Les aristos du rail
par Alain Hertoghe
lundi 21 novembre 2005
Les cheminots sont-ils indécents de lancer une grève illimitée alors que la révolte des gueux des banlieues vient de montrer de manière éclatante la faillite du modèle social à la française ? Quand on fait partie de "l’aristocratie ouvrière", peut-on tenter de paralyser une France économiquement à la peine et socialement à la dérive : 10% de chômeurs, 20% de sans-formation, 11% de pauvres, un million d’enfants pauvres, trois millions de personnes privées de soins, 2,6 millions de personnes nécessitant une aide alimentaire ? (Economiquement incorrect, Eric Le Boucher, Grasset, 2005)
Entendons-nous bien : les cheminots ne sont évidemment pas des nantis ! Dans un pays dont le salaire médian horaire brut s’élève à 14,22 euros (plus faible qu’en Allemagne, Grande-Bretagne ou Italie), nombre d’entre eux gagnent à peine plus que le Smic horaire brut (8,03 euros).
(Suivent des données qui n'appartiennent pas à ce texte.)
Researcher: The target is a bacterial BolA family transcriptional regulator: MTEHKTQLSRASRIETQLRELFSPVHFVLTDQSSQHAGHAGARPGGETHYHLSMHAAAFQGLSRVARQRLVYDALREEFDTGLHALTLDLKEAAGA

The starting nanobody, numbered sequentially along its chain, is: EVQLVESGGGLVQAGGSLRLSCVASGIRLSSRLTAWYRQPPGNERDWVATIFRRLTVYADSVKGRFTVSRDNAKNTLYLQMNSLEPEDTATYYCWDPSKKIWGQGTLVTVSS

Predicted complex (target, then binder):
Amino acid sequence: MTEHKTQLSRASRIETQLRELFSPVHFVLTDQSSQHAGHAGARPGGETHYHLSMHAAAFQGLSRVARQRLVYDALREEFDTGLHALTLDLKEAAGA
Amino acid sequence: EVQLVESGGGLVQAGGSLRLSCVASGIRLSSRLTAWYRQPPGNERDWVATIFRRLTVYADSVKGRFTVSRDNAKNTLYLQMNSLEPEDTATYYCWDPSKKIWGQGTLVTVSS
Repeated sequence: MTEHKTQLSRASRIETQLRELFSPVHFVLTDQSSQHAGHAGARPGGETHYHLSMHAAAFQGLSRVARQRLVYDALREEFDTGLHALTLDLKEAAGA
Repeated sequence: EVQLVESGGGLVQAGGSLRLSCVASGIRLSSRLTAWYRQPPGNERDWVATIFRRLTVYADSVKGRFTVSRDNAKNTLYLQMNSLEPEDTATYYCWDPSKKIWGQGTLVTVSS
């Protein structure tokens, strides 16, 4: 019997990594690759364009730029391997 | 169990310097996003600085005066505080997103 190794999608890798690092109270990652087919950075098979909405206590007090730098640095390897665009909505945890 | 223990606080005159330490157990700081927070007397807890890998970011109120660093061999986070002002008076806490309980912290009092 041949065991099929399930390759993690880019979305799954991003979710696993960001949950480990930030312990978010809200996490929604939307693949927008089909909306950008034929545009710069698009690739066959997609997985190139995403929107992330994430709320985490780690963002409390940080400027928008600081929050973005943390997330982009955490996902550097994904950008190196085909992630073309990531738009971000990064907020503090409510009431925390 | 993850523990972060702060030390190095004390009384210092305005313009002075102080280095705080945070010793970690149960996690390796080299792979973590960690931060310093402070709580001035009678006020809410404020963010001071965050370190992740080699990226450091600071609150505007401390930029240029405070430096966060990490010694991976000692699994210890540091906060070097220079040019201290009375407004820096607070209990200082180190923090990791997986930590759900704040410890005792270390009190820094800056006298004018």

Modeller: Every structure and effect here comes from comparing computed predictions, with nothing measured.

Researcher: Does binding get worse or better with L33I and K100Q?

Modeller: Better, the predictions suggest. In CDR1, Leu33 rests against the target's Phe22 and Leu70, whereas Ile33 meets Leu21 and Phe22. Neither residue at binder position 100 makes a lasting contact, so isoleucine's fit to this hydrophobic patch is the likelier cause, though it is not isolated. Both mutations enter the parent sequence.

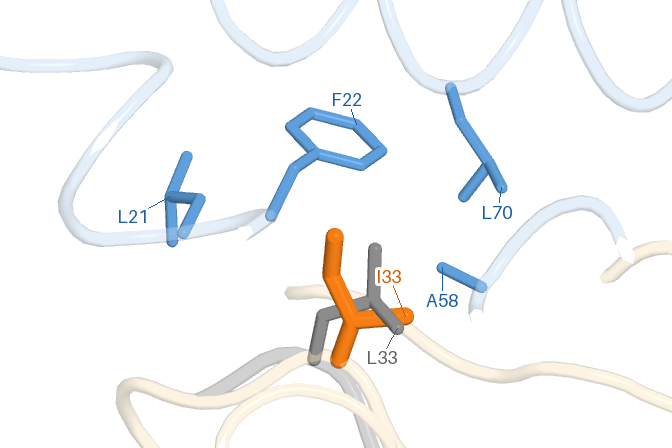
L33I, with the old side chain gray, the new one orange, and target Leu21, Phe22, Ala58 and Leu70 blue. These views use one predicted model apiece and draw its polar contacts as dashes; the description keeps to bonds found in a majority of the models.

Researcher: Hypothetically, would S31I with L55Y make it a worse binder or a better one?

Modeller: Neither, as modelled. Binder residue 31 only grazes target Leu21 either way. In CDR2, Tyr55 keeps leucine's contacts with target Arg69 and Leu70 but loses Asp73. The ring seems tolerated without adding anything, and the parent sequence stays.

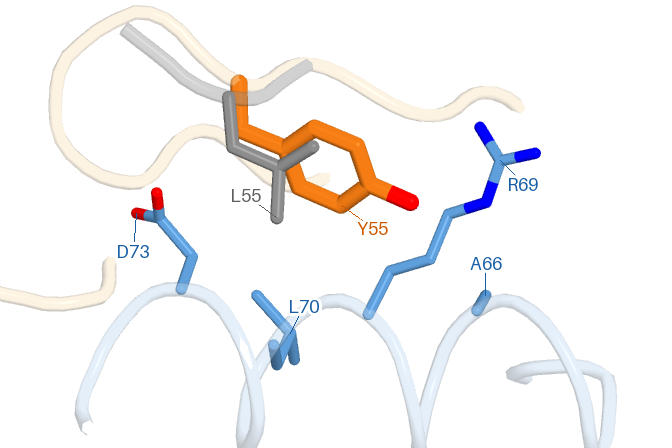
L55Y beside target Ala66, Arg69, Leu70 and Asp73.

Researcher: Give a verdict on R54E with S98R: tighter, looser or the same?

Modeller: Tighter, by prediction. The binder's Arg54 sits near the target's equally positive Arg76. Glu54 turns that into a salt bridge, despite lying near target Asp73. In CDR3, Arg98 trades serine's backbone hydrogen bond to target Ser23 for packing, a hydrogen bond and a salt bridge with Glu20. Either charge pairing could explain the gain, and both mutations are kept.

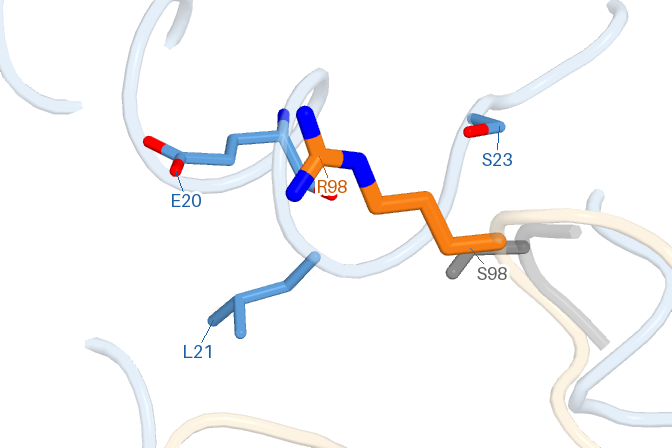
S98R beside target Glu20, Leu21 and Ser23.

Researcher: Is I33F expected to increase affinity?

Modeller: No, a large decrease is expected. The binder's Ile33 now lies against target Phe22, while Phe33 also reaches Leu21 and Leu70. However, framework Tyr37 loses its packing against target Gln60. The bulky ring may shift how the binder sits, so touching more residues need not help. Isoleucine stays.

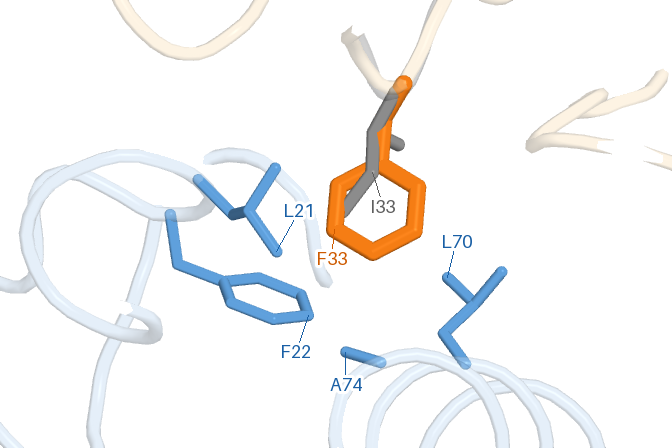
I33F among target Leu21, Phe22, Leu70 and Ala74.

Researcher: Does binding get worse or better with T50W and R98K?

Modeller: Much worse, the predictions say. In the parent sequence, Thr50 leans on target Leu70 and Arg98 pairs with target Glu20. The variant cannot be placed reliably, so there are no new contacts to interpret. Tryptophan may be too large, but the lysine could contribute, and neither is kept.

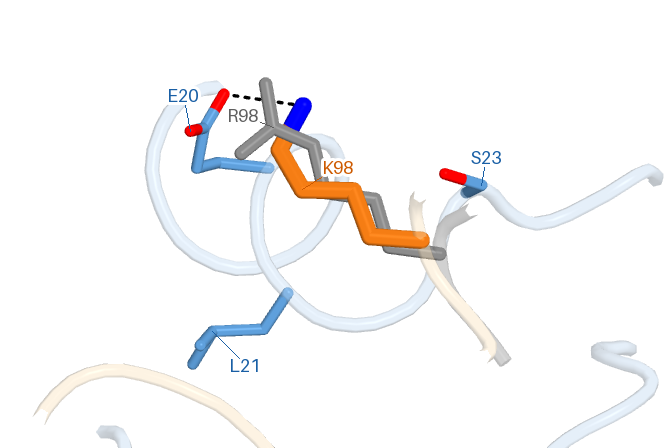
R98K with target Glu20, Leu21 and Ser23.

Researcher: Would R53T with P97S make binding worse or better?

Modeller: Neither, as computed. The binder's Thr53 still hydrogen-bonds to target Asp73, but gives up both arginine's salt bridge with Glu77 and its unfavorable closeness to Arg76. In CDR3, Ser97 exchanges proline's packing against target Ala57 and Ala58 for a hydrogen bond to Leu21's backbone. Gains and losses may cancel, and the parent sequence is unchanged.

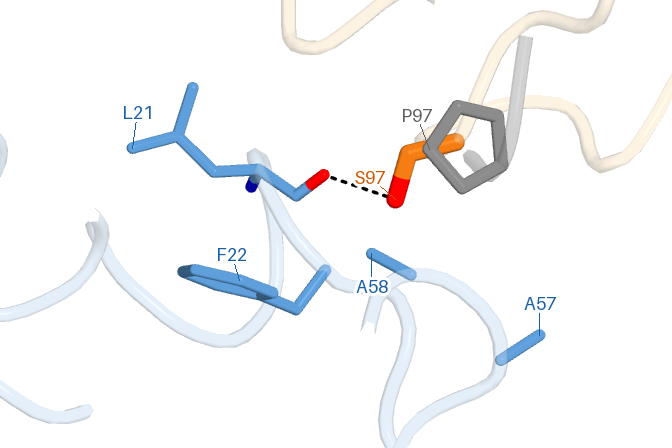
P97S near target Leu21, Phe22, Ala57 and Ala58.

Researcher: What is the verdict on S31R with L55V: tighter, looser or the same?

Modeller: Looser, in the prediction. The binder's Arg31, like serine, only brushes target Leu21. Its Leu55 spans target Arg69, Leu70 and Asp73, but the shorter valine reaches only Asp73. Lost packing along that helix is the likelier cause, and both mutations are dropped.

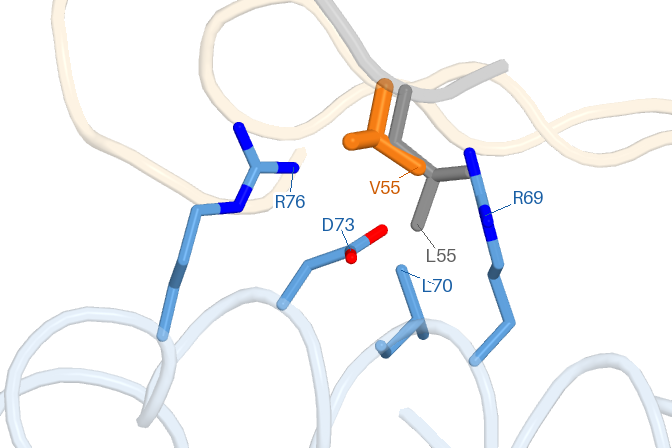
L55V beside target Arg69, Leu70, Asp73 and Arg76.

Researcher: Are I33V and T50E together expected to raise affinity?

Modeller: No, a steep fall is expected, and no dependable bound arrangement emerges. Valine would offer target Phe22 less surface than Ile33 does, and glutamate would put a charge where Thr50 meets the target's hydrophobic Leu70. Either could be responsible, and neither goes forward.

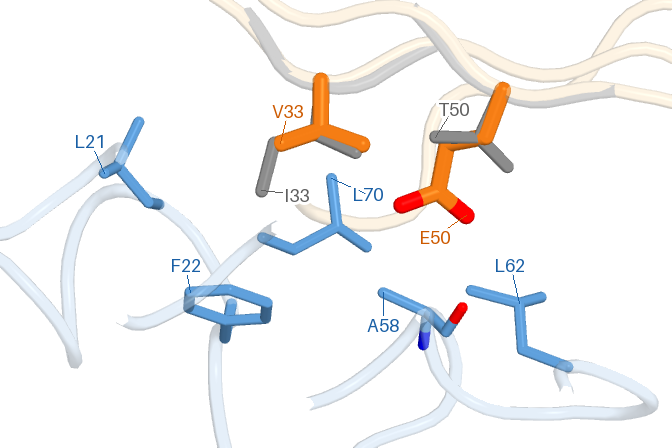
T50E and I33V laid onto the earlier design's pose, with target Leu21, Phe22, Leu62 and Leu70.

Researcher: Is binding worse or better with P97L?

Dans son édition de ce week-end, Le Journal du dimanche donnait un échantillon des salaires à la SNCF : Fabien Leprévost, 27 ans, ouvrier de maintenance depuis quatre ans, 1.037 euros net ; Luc Guilliot, 48 ans, ouvrier de maintenance depuis 28 ans, 1.372 euros net ; Jean-Yves Merlin, 48 ans, ouvrier de maintenance depuis 30 ans, 1.480 euros net ; David X, 28 ans, conducteur depuis trois ans, 1.800 euros net.
Si les cheminots font historiquement partie de l’aristocratie ouvrière, c’est que, à l’instar des mineurs, des sidérurgistes ou des travailleurs des chantiers navals par exemple, les grandes luttes sociales qu’ils ont menées dans le passé leur ont assuré un statut enviable et envié dans la classe ouvrière depuis la grande époque du PCF et de la CGT. Comme tous les salariés de la fonction et du secteur publics, ils bénéficient de la sécurité de l’emploi. Et, parmi leurs acquis sociaux particuliers, les cheminots bénéficient d’un régime spécial des retraites avantageux.
Pour résumer : pas nantis, mais pas à plaindre, dans une société où les ouvriers pauvres, les travailleurs précaires, les chômeurs et les exclus sont légion. Notamment dans les cités de banlieue. Dans ce contexte, il paraît du coup vraiment indécent que les cheminots utilisent leur pouvoir de nuisance, voire de paralysie - pour la sixième fois cette année... afin de s’imposer au gouvernement comme une priorité sociale ! D’où le soupçon légitime d’une grève motivée politiquement, ou à tout le moins électoraliste, à quatre mois des élections syndicales.
Le mot d’ordre des syndicats surprend d’autant plus que le principal motif avancé de la grève (parmi quinze revendications) est le risque de privatisation de la SNCF. Le gouvernement a beau jurer ses grands dieux, y compris par écrit, qu’il n’a aucun projet en ce sens, les syndicats dénoncent une "privatisation rampante". Visiblement inquiets de leur image dans l’opinion publique, les dirigeants syndicaux communiquent toutefois beaucoup sur leur volonté de négocier jusqu’à la dernière minute... Aveu de troubles chez leurs adhérents ? A quelques semaines des fêtes de fin d’année, de nombreux salariés de la SNCF grognent contre la perspective de feuilles de salaire amputées des jours non travaillés.
Espérant visiblement rééditer la grande grève de 1995, la CGT appelle également à l’arrêt du travail ce mercredi à la RATP, l’autre bastion des "aristos du rail". Mais la centrale syndicale de Bernard Thibault engage une partie difficile face à un gouvernement Villepin qui a déjà montré, dans le conflit de la SNCM et la crise des banlieues, que sa fermeté tranquille bénéficie d’un soutien populaire largement majoritaire.